Filter the records below and copy every line containing the word "from".
*** Opening Raw data ***
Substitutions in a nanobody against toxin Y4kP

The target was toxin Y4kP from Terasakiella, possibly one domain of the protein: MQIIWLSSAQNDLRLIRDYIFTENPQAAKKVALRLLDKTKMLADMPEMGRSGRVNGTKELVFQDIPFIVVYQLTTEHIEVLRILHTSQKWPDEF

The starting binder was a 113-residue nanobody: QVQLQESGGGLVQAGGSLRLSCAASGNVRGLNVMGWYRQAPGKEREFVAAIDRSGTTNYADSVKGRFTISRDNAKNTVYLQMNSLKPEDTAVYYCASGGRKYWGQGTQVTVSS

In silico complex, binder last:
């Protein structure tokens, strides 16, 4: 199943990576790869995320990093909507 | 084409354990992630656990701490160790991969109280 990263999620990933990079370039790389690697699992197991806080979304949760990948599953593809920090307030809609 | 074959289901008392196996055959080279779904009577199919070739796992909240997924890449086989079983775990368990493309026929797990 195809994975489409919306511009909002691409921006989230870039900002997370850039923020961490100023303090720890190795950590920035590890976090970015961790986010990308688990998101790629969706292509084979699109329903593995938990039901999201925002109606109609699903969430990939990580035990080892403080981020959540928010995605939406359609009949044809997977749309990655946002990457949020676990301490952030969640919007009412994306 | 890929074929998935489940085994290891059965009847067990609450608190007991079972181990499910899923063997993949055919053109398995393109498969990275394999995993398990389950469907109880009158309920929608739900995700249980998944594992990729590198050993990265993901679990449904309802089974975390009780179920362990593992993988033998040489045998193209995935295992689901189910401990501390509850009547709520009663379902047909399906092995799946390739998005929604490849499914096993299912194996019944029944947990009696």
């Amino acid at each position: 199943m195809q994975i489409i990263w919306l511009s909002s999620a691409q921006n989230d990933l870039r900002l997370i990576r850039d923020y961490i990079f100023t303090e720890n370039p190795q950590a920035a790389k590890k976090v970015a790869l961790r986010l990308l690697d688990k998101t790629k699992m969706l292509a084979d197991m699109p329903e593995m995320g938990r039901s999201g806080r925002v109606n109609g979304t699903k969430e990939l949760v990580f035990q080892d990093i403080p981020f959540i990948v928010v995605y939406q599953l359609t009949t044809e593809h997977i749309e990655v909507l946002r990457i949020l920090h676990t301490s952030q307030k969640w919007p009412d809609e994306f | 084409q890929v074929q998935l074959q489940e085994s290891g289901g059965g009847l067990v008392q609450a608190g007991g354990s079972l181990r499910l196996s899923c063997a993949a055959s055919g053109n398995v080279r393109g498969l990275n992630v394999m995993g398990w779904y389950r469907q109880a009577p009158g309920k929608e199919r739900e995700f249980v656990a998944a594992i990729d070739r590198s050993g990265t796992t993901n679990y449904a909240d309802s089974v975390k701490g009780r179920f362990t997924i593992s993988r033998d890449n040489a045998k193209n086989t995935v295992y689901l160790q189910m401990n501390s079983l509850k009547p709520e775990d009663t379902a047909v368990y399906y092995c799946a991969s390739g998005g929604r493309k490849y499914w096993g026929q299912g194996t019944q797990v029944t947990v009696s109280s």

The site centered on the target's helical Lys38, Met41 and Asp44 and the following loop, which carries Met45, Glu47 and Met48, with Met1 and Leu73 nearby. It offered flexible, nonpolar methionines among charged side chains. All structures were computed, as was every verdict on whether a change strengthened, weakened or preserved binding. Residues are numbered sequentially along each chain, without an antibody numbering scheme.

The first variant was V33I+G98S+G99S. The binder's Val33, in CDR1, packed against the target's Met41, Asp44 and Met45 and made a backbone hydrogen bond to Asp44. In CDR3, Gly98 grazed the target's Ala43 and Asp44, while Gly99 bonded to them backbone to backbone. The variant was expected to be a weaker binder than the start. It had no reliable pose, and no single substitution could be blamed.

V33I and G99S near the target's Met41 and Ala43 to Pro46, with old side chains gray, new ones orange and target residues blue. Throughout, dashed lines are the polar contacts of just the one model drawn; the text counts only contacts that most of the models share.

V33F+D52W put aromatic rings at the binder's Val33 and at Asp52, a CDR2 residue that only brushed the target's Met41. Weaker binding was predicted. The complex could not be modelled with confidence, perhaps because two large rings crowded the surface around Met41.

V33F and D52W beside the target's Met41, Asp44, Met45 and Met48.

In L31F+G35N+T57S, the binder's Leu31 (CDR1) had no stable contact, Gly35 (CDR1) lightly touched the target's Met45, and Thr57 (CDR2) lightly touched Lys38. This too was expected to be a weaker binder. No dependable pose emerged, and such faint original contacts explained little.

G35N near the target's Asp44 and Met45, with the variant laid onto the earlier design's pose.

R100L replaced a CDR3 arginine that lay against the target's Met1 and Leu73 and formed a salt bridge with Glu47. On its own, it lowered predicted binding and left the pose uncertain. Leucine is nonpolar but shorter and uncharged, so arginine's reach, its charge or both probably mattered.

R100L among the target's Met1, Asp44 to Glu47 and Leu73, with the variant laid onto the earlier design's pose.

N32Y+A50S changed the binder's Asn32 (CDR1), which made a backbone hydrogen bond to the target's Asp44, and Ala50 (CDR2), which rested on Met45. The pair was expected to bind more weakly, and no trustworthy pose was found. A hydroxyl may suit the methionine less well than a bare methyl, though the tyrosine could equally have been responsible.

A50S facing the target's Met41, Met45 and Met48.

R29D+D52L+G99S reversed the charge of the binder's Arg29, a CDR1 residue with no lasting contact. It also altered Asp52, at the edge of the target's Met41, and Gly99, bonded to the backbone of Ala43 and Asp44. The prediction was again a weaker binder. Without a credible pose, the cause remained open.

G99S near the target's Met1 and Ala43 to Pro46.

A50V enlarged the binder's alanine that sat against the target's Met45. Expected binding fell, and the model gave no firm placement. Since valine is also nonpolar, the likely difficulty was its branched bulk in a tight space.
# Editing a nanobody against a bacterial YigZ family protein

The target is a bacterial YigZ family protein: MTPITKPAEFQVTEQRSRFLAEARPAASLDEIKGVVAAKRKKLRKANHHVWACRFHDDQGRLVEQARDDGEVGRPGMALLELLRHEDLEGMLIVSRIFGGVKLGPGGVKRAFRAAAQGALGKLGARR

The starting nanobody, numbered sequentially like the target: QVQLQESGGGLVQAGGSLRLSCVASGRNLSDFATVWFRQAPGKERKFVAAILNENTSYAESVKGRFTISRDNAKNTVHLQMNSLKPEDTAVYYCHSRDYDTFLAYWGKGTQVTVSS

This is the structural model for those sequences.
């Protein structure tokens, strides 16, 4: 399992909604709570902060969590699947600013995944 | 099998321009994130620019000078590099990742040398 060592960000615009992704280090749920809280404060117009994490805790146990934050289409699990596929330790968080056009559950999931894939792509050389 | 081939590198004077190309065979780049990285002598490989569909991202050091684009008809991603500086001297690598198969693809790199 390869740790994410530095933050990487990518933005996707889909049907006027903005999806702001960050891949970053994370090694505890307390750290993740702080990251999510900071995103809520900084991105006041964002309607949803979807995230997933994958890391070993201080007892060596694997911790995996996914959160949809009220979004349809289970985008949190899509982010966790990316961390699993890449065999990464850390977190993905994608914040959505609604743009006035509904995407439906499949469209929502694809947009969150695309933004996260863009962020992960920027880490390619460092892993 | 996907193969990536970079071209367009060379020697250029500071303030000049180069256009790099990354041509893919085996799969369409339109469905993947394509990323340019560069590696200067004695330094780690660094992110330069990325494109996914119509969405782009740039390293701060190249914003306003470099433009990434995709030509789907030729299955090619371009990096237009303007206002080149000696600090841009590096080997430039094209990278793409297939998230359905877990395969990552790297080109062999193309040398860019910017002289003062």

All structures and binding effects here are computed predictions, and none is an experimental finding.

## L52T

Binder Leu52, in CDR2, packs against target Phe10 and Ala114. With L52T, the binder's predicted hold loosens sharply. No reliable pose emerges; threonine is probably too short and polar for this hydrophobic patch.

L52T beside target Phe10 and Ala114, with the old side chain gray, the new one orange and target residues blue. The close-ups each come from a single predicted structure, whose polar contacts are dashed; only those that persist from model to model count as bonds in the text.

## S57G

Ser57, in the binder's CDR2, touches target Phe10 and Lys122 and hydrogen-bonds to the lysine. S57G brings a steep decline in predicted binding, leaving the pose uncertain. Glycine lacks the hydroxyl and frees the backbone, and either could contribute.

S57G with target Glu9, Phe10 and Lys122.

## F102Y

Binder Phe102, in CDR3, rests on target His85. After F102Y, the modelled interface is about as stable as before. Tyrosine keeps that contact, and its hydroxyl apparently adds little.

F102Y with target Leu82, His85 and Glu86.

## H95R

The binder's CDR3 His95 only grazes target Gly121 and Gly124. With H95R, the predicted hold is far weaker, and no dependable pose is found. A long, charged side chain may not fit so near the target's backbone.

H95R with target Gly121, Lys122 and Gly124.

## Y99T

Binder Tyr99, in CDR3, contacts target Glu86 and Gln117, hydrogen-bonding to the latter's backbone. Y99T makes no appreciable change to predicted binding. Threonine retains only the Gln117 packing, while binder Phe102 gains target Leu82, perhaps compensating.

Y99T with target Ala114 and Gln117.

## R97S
*** Closing Raw data ***
Answer for this exercise |
The target was toxin Y4kP from Terasakiella, possibly one domain of the protein: MQIIWLSSAQNDLRLIRDYIFTENPQAAKKVALRLLDKTKMLADMPEMGRSGRVNGTKELVFQDIPFIVVYQLTTEHIEVLRILHTSQKWPDEF
L52T beside target Phe10 and Ala114, with the old side chain gray, the new one orange and target residues blue. The close-ups each come from a single predicted structure, whose polar contacts are dashed; only those that persist from model to model count as bonds in the text.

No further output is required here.